Abeba Kahday Tesfankiel is a psychosocial counselor at CVT Ethiopia.
As a psychosocial counselor in the refugee camps in northern Ethiopia, it’s very rewarding to me to work with the women clients. Before they come to CVT, some women are isolated. Many of them have survived sexual or gender-based violence (SGBV), so they don’t want to socialize. They prefer to be in their homes – they feel ashamed of this thing that happened. When the women first come to CVT, many of them tell us they want to end their lives. Often they are not taking care of themselves and their children properly. But after the CVT group counseling sessions, so many of them later become exemplary members of the community.
Prior to my work with CVT, I was a zone leader in the Mai Ayni camp and a women’s administrator. As a zone leader, I conducted sensitization events to inform the community about services and resources that were available. I also participated in meetings and worked as a storekeeper as part of my responsibilities as a women’s administrator.
I first was introduced to CVT when I attended a sensitization meeting in the community. After I got information, I was interested because I saw that the organization helps people. I decided to apply for an open position because social workers were encouraged to apply. I knew that with this work, I could help my community. I did the interviews and passed the exams, and I was hired to CVT.
In the community sensitization events I had been doing previously, I provided information about available services and material things such as rations, clothes, etc. But at CVT, our sensitizations are not about things. The sessions are designed to help us get people who’ve been through traumatic experiences to understand about the care CVT offers. The context is different, and it’s important.
I work on community sensitization every day. We need to be out in the community on a regular basis because in many situations, those who have been through trauma don’t want to socialize. They want to stay home, to stay apart and not interact with other people. If we don’t reach them, we cannot help them. So this is very important.
People are often very reluctant to come for rehabilitative care because they lack information. There have been rumors in the camp that CVT is a place for “mad people.” So as a result, people are hesitant to come even though they have been through traumatic experiences. So we work hard to have the community receive accurate information.

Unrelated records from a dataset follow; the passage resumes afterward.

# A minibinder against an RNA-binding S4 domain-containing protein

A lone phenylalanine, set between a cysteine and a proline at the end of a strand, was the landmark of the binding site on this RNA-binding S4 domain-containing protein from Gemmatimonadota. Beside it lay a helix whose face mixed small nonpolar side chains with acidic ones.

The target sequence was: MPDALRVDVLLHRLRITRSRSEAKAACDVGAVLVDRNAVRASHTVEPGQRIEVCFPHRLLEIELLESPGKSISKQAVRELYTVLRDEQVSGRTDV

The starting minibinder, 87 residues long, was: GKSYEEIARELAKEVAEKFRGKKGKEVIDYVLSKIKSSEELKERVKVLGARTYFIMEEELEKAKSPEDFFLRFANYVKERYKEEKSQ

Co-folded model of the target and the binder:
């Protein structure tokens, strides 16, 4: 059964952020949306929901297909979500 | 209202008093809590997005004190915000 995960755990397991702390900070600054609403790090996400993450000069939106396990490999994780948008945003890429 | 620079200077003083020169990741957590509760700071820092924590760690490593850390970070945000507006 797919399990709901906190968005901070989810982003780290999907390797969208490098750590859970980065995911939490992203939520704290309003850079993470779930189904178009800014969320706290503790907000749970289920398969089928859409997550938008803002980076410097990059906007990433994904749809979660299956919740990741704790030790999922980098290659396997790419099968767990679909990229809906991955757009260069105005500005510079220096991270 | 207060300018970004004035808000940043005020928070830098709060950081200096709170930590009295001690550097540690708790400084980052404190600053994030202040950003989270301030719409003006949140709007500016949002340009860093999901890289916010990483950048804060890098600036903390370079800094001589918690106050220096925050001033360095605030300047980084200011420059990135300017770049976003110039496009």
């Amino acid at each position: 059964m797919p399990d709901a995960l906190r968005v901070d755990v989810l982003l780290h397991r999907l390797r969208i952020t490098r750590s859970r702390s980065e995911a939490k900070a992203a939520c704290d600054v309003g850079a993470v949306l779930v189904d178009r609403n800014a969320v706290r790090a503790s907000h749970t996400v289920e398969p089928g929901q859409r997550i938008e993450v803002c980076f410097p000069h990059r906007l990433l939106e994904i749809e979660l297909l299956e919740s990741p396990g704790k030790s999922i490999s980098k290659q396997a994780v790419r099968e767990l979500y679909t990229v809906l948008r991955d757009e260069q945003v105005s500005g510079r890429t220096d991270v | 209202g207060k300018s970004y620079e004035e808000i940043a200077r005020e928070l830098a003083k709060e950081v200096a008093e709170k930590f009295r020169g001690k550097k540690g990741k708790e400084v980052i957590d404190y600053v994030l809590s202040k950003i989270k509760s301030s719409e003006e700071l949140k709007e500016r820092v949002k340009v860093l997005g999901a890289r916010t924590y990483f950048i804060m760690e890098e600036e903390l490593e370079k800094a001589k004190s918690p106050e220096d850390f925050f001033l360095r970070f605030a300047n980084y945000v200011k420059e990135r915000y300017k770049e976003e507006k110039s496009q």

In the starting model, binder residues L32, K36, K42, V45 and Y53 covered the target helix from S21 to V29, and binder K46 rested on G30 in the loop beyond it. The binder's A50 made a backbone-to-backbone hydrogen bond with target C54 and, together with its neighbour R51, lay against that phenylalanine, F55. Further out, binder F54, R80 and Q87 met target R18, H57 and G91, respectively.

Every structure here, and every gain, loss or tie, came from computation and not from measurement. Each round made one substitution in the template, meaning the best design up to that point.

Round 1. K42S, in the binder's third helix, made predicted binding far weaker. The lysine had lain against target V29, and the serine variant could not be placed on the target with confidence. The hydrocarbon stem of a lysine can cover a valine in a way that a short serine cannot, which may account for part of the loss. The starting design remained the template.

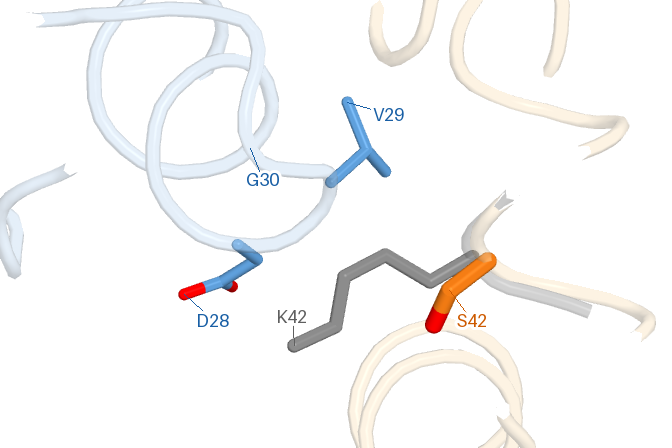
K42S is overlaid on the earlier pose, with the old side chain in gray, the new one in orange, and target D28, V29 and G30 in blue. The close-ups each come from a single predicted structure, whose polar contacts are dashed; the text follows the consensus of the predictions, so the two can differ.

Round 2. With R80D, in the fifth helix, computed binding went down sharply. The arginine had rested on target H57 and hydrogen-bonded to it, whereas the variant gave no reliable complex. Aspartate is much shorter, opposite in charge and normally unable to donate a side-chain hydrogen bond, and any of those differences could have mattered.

And so many people in the refugee community have had very difficult experiences. They have symptoms of trauma: hopelessness, anxiety, depression. It’s important that we are able to reach out to them, so in addition to sensitizations, we also connect through the zone leaders and other leaders in the community. We take care to inform people not only about CVT’s services, but also about CVT’s policy of confidentiality. This helps people feel they will be safe sharing their stories and the experiences that have affected them.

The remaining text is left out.